2. Hella gotując obiad na jutro chciała zużyć do leczo cebulki tulipanów, które dopiero co kupiłam w celu raczej zasadzenia. Powiedziała, że nie było żadnej innej cebuli, i myślała, że to jakaś mniejsza ciemna odmiana. Teoretycznie chyba ma rację.
3. W związku z powyższym G. przypomniał, że nie ma co się dziwić, "skoro wychowała się na smażeniu choinki", co przypomniało mi uzasadnienie O., dlaczego warto wyjeżdżać z domu na święta: "nie trzeba prawie nic robić, smażyć choinki i tak dalej".
4. Dalej przepoczwarzam przestwory i zabrałam się za dynię, przy czym zostawiłam całą na zupę dyniową, ale kuszą mnie konfitury.

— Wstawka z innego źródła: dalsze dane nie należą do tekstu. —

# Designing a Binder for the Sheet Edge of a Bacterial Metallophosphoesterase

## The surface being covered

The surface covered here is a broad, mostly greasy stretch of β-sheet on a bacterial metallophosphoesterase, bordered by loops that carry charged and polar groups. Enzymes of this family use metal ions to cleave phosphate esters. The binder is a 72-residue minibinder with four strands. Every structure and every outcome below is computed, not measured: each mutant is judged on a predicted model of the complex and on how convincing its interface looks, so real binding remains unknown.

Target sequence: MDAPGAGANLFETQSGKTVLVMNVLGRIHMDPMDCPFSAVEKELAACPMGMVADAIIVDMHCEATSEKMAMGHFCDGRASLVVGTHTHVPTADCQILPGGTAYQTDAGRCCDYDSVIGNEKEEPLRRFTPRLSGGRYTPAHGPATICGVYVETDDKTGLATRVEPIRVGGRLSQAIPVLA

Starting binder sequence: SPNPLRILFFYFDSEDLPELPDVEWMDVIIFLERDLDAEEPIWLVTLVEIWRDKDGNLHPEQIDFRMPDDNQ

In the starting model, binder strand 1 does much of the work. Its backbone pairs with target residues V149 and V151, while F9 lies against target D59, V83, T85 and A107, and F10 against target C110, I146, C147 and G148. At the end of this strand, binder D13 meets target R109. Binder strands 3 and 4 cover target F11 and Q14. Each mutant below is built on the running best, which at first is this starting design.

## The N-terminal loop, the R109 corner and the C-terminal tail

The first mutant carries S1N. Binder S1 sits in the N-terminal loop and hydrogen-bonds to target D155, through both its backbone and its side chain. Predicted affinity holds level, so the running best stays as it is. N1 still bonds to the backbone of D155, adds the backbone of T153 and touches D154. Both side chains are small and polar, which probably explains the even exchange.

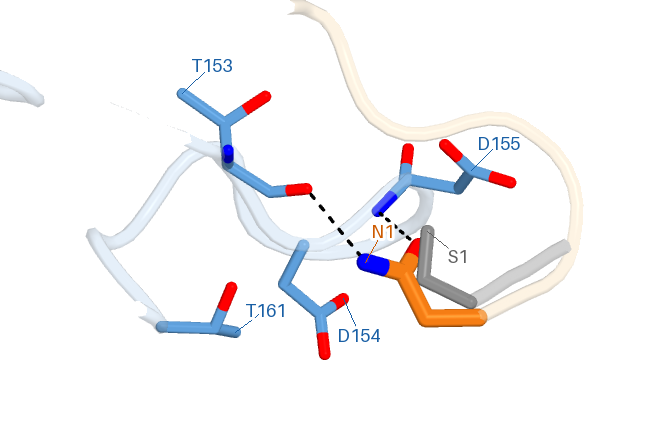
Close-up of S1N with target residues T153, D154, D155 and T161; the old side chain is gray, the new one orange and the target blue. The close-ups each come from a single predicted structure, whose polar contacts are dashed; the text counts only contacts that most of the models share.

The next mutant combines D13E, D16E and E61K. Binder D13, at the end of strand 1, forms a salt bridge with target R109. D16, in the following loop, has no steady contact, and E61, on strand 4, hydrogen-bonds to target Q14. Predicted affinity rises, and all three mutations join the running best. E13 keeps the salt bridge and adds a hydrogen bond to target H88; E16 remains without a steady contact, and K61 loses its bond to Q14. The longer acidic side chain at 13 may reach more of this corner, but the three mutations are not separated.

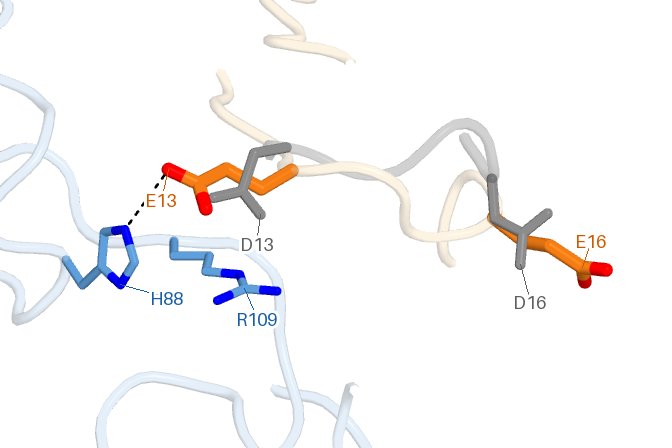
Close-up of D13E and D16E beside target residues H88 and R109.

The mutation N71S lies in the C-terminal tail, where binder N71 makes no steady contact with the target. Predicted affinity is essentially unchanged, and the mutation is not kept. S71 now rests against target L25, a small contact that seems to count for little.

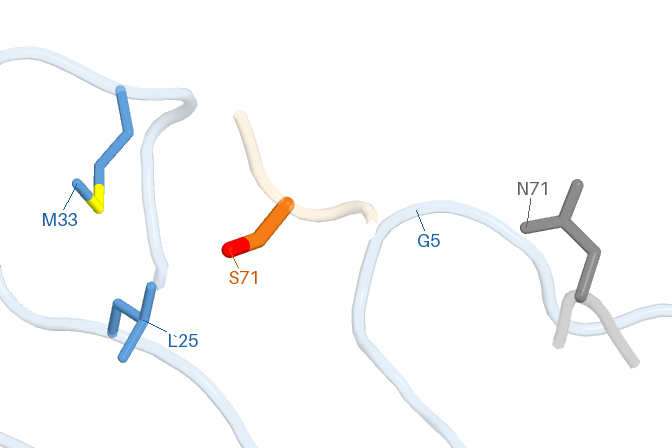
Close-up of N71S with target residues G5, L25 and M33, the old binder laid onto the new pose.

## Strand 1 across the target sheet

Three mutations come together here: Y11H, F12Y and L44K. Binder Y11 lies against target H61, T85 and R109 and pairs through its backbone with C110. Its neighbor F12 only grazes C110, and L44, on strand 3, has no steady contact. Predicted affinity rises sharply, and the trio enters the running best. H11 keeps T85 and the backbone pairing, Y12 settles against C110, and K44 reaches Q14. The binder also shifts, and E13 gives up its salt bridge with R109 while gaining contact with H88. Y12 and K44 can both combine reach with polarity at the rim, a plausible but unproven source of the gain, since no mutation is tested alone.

Miał być jeszcze dżem gruszkowy, ale zjadłam wszystkie gruszki.
5. Przypomniałam sobie, że miałam napisać, co się stało przy gotowaniu jarzębiny w syropie - niezawionione śmierci były czterema biedronkami, które dopiero po dziesięciu minutach gotowania raczyły wypłynąć na powierzchnię, a nie zauważyłam ich wcześniej mimo przebierania kulek.
6. Ponieważ w sklepie blisko pracy odkryłam szeroki wybór tanich żelek, właśnie kończę paczkę 300g różowych i jest mi lekko niedobrze. Doświadczenie nauczyło mnie jednak, że wystarczy napić się gorzkiej herbaty i można jeść dalej.

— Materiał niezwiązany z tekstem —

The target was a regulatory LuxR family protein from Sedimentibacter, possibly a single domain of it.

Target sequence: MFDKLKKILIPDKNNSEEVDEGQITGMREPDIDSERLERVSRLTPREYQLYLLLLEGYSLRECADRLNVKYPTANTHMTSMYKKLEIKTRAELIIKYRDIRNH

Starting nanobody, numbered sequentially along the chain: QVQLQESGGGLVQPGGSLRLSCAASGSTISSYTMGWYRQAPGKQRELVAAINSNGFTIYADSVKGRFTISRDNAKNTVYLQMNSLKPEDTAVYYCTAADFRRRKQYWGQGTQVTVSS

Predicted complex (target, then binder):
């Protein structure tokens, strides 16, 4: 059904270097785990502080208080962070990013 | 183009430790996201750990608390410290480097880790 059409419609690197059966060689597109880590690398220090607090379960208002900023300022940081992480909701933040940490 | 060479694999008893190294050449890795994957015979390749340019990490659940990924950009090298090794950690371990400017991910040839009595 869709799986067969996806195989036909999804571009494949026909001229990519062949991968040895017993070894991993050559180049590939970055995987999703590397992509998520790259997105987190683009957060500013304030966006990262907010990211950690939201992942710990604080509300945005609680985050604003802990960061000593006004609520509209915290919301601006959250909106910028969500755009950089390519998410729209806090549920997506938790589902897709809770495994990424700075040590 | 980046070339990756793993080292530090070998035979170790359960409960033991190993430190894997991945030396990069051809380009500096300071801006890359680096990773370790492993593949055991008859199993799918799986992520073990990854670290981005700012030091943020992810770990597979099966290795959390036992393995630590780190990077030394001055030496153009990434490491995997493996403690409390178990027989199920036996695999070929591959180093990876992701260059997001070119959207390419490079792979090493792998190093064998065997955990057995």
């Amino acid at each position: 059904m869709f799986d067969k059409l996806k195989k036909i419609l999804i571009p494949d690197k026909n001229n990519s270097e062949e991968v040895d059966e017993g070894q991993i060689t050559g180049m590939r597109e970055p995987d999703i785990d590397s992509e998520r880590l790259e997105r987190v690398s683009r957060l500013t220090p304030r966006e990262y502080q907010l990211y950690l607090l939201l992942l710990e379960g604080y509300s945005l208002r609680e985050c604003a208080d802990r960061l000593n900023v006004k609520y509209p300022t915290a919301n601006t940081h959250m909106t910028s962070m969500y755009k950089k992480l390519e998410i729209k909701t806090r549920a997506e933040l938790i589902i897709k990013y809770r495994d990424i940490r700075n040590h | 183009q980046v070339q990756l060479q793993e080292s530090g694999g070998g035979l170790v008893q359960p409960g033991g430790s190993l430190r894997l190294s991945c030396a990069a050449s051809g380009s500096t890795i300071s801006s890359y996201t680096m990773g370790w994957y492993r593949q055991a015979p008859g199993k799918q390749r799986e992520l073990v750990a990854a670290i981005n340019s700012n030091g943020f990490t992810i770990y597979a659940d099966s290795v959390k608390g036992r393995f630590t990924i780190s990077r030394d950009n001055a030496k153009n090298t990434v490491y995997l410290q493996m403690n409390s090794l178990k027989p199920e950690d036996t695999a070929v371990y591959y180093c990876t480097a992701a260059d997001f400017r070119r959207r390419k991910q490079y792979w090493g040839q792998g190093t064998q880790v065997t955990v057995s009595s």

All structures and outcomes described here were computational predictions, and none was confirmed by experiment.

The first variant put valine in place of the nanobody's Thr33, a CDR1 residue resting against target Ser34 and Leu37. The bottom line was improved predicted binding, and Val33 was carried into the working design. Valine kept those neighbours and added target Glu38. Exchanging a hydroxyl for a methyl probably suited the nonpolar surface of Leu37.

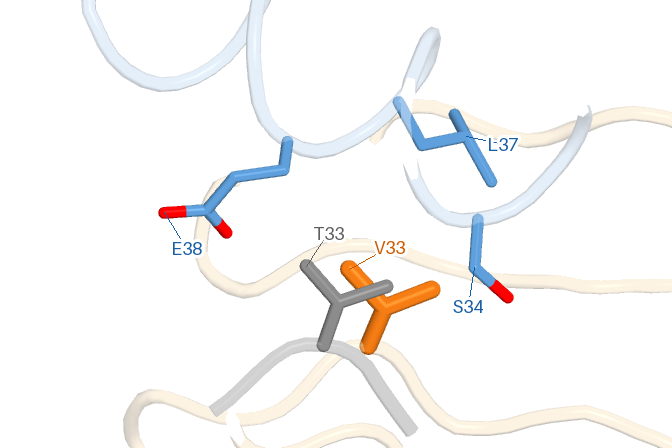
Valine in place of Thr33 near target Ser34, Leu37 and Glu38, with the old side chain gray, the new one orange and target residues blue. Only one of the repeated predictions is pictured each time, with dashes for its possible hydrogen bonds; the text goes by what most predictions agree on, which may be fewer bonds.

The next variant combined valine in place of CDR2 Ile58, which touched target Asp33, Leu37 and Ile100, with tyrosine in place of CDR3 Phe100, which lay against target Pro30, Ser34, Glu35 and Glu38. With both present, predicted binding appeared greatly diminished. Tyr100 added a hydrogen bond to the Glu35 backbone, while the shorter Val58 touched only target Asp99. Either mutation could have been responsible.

7. Sadzę właśnie pestki małych papryczek i liczę na drzewko papryczane. Poza tym nasiona tytoniu czekają na lepsze czasy bądź lepszą świetlówkę. Przypomina mi się poletko tytoniowe Tatusia Muminka.
ach, właśnie wyczytałam, że cebulki tulipanów są trujące.
OdpowiedzUsuńHelen otarła się o śmierć, Ty pewnie też, bo znając szycie byś podżerała obiad jutrzejszy.
OdpowiedzUsuńoczywiście. zawsze staram się niepostrzeżenie podżerać jej obiady. (mam nadzieję, że zapomniała, że mam bloga i tego nie przeczyta)
OdpowiedzUsuńZrobiłam w środę wyśmienitą zupę z dyni! Też zrób! Zrób zrób :)
OdpowiedzUsuńAd. żelek:"...blisko (JAKIEJ?) pracy..."?